*** DATA FOR THIS EXERCISE Section Begins ***
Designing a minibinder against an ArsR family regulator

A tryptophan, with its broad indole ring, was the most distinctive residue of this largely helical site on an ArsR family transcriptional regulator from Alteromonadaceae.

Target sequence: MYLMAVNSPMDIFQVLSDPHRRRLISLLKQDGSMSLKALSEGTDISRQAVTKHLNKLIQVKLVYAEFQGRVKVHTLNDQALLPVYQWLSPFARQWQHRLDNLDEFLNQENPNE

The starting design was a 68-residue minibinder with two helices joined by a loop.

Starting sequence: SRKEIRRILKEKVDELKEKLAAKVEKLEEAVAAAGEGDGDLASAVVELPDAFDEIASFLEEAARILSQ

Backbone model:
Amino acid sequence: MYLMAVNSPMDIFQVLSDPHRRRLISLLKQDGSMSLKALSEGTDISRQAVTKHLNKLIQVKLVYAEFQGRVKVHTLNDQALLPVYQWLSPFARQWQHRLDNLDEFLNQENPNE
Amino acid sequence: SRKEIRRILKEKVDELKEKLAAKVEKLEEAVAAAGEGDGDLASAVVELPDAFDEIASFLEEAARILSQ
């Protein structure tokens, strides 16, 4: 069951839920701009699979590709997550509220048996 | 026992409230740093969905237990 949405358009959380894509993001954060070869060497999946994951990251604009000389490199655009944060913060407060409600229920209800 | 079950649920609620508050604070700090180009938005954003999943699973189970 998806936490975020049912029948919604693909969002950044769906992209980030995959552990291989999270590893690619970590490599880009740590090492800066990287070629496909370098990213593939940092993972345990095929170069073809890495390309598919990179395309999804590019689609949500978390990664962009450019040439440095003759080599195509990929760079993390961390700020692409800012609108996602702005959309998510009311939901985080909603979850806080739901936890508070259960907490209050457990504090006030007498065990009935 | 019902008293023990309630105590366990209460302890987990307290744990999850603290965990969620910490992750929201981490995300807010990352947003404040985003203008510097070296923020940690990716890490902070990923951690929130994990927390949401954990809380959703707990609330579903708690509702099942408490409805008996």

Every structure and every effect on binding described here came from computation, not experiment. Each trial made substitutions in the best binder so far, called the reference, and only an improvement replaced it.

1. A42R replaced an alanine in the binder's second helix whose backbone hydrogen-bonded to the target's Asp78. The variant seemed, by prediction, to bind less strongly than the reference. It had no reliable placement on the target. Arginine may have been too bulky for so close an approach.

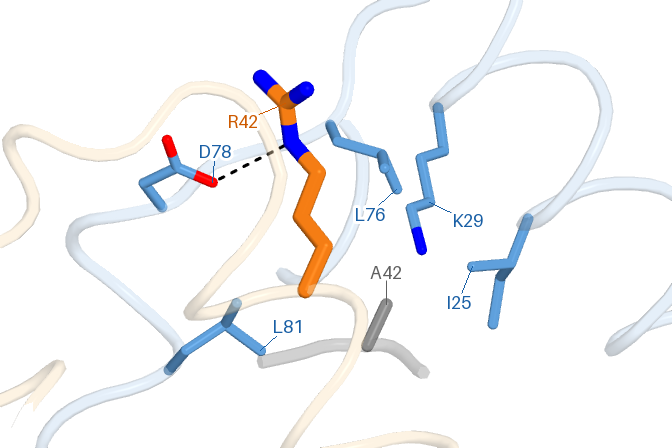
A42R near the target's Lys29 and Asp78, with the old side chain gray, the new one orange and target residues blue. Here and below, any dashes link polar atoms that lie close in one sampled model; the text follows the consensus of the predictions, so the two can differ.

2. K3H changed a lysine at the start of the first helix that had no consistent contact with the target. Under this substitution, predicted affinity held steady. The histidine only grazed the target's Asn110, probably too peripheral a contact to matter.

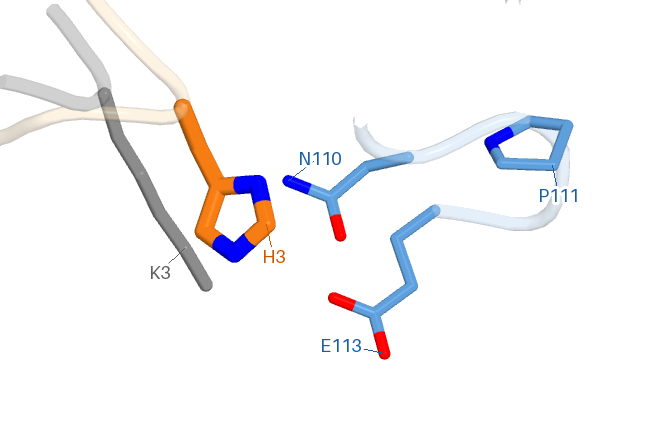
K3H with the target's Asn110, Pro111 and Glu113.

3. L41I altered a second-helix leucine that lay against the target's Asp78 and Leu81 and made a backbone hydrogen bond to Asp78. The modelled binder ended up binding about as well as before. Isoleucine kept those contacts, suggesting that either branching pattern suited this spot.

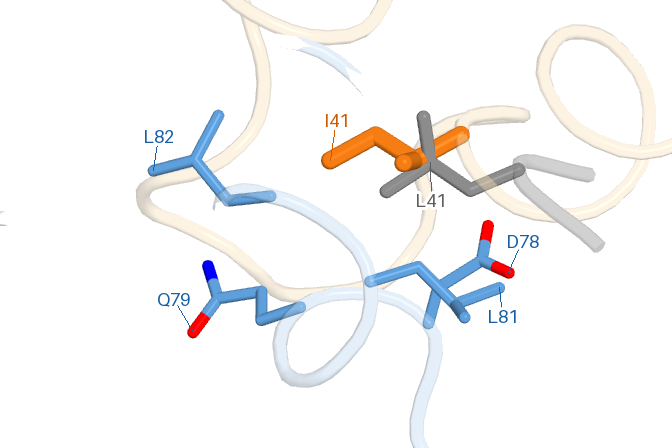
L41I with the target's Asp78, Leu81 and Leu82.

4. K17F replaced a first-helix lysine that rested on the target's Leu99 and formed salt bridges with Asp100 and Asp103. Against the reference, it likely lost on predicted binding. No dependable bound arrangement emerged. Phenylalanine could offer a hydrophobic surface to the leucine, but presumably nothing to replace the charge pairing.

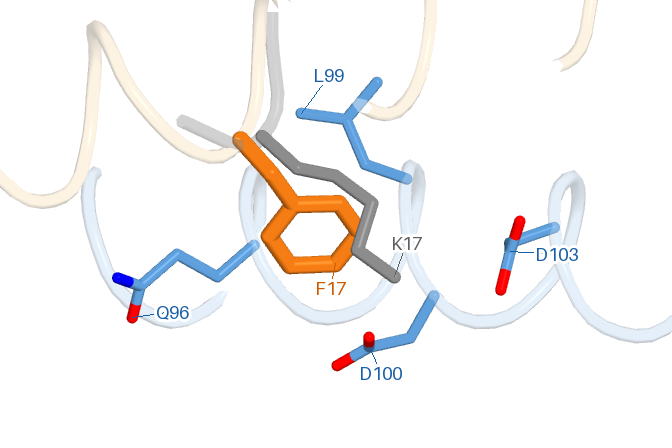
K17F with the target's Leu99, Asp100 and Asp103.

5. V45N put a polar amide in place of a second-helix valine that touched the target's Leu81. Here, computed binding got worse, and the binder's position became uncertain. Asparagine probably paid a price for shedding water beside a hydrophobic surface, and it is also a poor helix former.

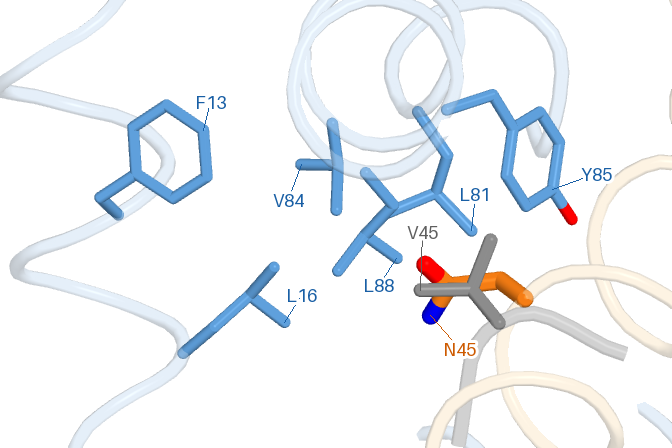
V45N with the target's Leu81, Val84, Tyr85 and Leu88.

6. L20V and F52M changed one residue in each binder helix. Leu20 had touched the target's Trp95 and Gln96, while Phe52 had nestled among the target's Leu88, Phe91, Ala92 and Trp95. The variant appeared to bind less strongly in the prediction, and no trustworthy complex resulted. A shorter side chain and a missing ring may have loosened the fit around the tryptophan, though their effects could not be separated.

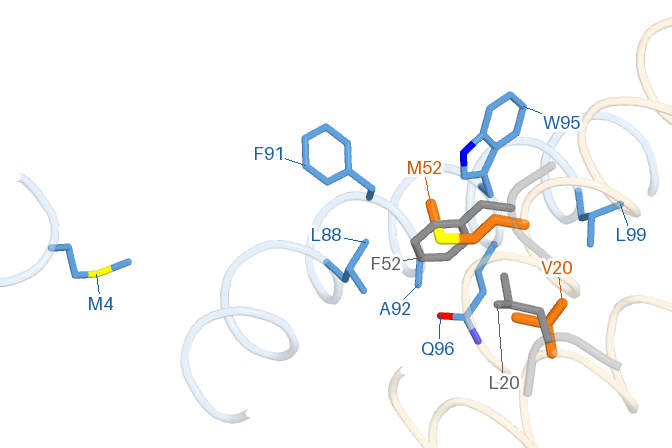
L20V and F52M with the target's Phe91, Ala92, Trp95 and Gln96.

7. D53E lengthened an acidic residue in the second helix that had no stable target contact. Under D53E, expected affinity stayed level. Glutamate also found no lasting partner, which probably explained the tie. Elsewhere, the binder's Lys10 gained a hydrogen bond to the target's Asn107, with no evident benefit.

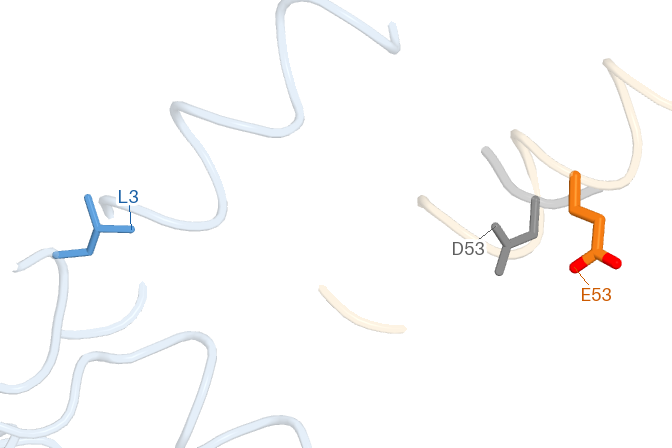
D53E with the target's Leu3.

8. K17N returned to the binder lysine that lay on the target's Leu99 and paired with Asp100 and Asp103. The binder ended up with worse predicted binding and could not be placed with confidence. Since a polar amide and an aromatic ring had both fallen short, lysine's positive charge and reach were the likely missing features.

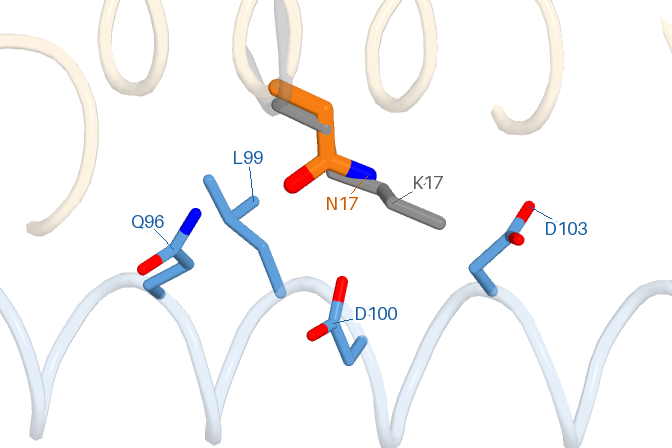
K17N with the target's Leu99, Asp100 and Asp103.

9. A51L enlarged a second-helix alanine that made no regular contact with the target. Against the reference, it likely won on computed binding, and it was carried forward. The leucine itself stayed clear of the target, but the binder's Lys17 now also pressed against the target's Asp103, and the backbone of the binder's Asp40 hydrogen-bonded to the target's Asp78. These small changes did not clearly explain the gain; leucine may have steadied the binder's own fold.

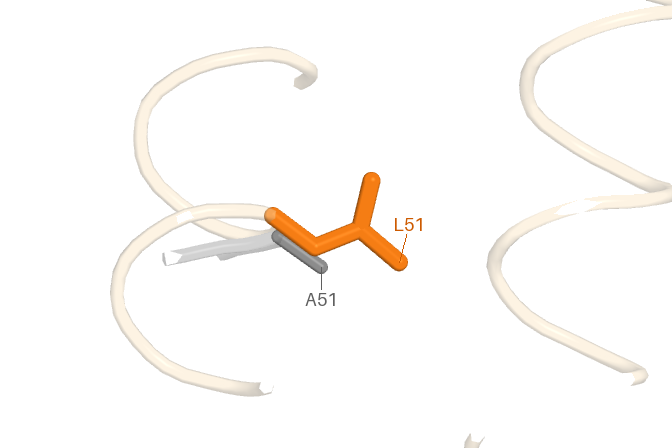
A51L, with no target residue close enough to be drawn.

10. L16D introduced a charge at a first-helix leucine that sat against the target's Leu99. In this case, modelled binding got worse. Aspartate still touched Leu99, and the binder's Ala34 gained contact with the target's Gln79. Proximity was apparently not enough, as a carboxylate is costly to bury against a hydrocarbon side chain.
*** DATA FOR THIS EXERCISE Section Ends ***
> **DESCRIPTION OF THE TASK**
Identify all lines in the records above with the word "regulator".

> **EXERCISE RESULT**
Designing a minibinder against an ArsR family regulator
A tryptophan, with its broad indole ring, was the most distinctive residue of this largely helical site on an ArsR family transcriptional regulator from Alteromonadaceae.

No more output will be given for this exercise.